In the entries below, begin at the line with "## Mutant 3: K56Y" and stop after the line with "## Mutant 4: F27L"; output those lines exactly and omit the pictures.

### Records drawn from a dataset

══════════════════════════════

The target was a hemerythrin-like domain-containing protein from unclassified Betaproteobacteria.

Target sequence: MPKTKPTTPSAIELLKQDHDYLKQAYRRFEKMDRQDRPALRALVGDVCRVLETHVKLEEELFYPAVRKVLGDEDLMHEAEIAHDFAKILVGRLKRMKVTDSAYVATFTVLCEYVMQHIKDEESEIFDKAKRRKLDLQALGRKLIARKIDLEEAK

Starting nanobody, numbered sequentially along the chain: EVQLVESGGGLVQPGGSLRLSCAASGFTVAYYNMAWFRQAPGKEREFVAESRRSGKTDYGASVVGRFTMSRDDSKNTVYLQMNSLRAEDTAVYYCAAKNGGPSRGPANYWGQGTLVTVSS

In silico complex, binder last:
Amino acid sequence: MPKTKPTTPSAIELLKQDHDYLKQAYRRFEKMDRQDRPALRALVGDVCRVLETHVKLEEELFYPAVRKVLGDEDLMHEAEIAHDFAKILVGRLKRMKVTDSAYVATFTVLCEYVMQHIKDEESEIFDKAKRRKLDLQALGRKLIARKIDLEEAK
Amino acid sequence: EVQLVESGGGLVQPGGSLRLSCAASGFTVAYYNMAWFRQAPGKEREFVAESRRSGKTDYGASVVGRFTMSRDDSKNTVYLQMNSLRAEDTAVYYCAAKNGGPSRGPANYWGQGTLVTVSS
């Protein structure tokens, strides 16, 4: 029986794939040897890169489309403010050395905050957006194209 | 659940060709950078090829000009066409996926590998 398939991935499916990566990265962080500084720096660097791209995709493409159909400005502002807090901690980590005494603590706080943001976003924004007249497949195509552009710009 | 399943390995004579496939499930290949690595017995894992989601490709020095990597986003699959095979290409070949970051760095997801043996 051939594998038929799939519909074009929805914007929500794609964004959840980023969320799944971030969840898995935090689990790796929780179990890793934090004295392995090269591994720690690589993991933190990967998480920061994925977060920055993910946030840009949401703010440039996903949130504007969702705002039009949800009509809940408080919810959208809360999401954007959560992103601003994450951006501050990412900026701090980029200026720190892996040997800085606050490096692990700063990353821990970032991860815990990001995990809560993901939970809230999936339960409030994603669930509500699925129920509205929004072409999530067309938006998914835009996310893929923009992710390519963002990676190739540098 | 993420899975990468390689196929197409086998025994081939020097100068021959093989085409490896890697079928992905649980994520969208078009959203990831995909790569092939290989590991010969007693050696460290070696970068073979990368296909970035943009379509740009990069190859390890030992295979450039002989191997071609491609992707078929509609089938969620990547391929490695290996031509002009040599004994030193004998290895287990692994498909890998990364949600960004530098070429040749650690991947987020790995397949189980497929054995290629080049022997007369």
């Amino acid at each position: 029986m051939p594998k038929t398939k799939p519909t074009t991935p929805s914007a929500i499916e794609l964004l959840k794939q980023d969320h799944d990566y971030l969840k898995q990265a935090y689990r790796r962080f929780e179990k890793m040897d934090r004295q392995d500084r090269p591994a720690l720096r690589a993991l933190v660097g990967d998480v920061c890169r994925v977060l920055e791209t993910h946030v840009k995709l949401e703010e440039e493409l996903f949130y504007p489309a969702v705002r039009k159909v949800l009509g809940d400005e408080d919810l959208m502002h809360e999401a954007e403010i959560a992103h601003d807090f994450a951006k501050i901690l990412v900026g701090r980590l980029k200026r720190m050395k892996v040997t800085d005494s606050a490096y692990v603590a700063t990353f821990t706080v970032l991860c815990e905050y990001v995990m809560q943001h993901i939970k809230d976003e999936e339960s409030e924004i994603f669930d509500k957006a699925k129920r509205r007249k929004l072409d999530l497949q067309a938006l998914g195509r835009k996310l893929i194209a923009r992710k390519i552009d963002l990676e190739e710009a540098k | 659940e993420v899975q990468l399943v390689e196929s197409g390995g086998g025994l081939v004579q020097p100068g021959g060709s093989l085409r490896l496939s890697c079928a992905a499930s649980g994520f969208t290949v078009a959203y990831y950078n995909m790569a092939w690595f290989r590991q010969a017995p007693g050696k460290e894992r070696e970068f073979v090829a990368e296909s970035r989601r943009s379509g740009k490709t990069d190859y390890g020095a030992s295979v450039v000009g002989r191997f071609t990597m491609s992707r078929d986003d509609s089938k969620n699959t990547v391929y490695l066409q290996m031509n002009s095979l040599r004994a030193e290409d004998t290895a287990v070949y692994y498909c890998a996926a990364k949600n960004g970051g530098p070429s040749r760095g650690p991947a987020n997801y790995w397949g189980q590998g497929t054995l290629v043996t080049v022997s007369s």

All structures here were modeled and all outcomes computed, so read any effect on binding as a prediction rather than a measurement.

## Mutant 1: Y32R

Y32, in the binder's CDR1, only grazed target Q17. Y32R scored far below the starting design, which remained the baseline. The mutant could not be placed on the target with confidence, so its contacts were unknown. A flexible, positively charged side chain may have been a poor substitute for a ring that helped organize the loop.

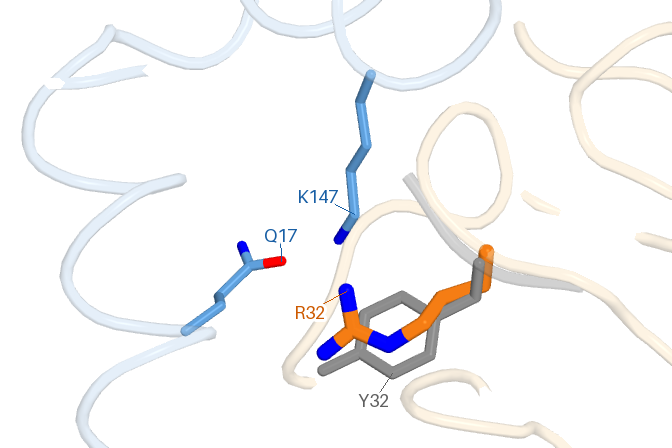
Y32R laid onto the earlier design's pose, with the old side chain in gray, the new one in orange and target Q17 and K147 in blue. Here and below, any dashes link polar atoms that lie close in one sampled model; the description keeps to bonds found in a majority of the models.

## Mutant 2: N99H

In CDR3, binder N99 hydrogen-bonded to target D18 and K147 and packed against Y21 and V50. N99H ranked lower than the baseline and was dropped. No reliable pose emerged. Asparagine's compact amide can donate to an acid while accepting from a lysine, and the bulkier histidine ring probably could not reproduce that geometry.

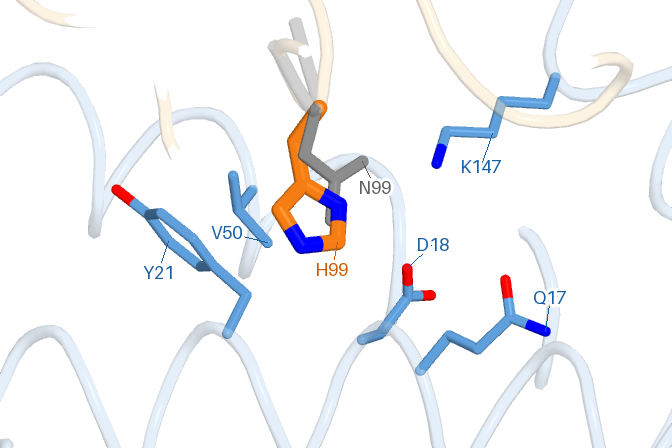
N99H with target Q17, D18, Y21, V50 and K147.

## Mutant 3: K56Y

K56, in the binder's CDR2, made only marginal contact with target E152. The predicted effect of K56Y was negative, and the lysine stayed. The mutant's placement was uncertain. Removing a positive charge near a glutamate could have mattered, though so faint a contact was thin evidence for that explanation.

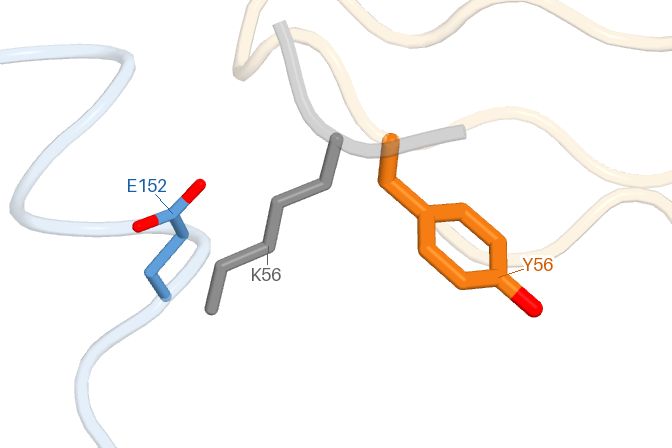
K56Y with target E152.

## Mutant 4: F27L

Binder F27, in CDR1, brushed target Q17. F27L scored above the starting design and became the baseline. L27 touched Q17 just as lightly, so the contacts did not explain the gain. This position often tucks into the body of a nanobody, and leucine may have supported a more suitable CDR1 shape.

══════════════════════════════

### TASK RESULT
## Mutant 3: K56Y

K56, in the binder's CDR2, made only marginal contact with target E152. The predicted effect of K56Y was negative, and the lysine stayed. The mutant's placement was uncertain. Removing a positive charge near a glutamate could have mattered, though so faint a contact was thin evidence for that explanation.

K56Y with target E152.

## Mutant 4: F27L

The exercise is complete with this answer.